Radiol Med. 2025 Mar;130(3):368-380. doi: 10.1007/s11547-025-01956-6. Epub 2025 Jan 25.
To compare the performance of ultrafast MRI with standard MRI in classifying histological factors and subtypes of invasive breast cancer among radiologists with varying experience.
From October 2021 to November 2022, this prospective study enrolled 225 participants with 233 breast cancers before treatment (NCT06104189 at clinicaltrials.gov). Tumor segmentation on MRI was performed independently by two readers (R1, dedicated breast radiologist; R2, radiology resident). We extracted 1618 radiomic features and four kinetic features from ultrafast and standard images, respectively. Logistic regression algorithms were adopted for prediction modeling, following feature selection by the least absolute shrinkage and selection operator. The performance of predicting histological factors and subtypes was evaluated using the area under the receiver-operating characteristic curve (AUC). Performance differences between MRI methods and radiologists were assessed using the DeLong test.

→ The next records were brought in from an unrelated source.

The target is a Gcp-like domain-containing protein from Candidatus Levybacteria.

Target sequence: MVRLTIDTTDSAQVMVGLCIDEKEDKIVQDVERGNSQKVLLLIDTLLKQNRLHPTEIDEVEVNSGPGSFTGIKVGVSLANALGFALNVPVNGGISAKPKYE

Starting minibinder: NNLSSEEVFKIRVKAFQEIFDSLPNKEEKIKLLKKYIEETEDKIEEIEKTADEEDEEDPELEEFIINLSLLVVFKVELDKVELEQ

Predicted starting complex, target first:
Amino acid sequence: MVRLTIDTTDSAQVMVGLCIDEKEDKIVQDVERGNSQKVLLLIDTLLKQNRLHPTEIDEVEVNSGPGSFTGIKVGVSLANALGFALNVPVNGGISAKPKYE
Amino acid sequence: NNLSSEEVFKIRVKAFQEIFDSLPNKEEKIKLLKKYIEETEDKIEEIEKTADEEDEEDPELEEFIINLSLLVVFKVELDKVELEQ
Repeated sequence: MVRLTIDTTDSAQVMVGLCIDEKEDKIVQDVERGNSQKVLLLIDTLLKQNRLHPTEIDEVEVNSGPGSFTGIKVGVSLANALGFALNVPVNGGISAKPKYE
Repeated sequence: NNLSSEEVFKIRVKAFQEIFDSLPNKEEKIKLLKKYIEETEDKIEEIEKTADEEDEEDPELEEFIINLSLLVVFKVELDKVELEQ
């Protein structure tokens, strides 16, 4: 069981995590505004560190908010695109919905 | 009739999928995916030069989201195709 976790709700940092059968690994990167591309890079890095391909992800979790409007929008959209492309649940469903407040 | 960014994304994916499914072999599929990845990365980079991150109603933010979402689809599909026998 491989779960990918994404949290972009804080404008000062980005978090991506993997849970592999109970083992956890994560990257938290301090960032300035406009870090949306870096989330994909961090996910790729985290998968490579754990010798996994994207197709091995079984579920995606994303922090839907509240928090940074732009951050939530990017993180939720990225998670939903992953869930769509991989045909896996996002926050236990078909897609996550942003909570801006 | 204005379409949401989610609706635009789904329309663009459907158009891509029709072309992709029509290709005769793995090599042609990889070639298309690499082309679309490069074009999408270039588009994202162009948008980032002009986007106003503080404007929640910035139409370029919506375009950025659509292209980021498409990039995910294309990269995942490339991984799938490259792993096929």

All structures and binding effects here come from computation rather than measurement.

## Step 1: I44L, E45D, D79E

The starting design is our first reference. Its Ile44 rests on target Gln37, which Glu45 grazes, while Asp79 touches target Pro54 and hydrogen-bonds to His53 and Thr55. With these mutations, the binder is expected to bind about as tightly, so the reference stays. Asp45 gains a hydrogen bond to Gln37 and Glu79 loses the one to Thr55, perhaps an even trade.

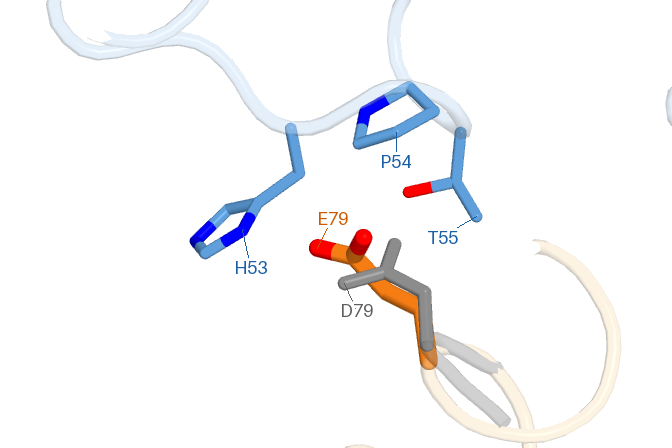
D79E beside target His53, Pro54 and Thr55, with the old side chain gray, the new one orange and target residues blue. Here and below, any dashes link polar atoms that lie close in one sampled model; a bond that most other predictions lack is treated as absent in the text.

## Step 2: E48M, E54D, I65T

Ultrafast MRI outperformed standard MRI in predicting HER2 status (AUCs [95% CI] of ultrafast MRI vs standard MRI; 0.87 [0.83-0.91] vs 0.77 [0.64-0.90] for R1 and 0.88 [0.83-0.91] vs 0.77 [0.69-0.84] for R2) (all P < 0.05). Both ultrafast MRI and standard MRI showed comparable performance in predicting hormone receptors. Ultrafast MRI exhibited superior performance to standard MRI in classifying subtypes. The classification of the luminal subtype for both readers, the HER2-overexpressed subtype for R2, and the triple-negative subtype for R1 was significantly better with ultrafast MRI (P < 0.05).
Ultrafast MRI-based radiomics holds promise as a noninvasive imaging biomarker for classifying hormone receptors, HER2 status, and molecular subtypes compared to standard MRI, regardless of radiologist experience.
比较超快磁共振成像(MRI)与标准MRI在不同经验的放射科医生对浸润性乳腺癌的组织学因素和亚型进行分类方面的表现。
2021年10月至2022年11月,这项前瞻性研究纳入了225名患有233例治疗前乳腺癌的参与者(clinicaltrials.gov上的NCT06104189)。MRI肿瘤分割由两名阅片者独立完成(R1,乳腺专科放射科医生;R2,放射科住院医师)。我们分别从超快和标准图像中提取了1618个影像组学特征和四个动力学特征。在通过最小绝对收缩和选择算子进行特征选择后,采用逻辑回归算法进行预测建模。使用受试者操作特征曲线下面积(AUC)评估预测组织学因素和亚型的表现。使用德龙检验评估MRI方法和放射科医生之间的表现差异。
在预测HER2状态方面,超快MRI优于标准MRI(超快MRI与标准MRI的AUCs[95%CI];R1为0.87[0.83 - 0.91]对0.77[0.64 - 0.90],R2为0.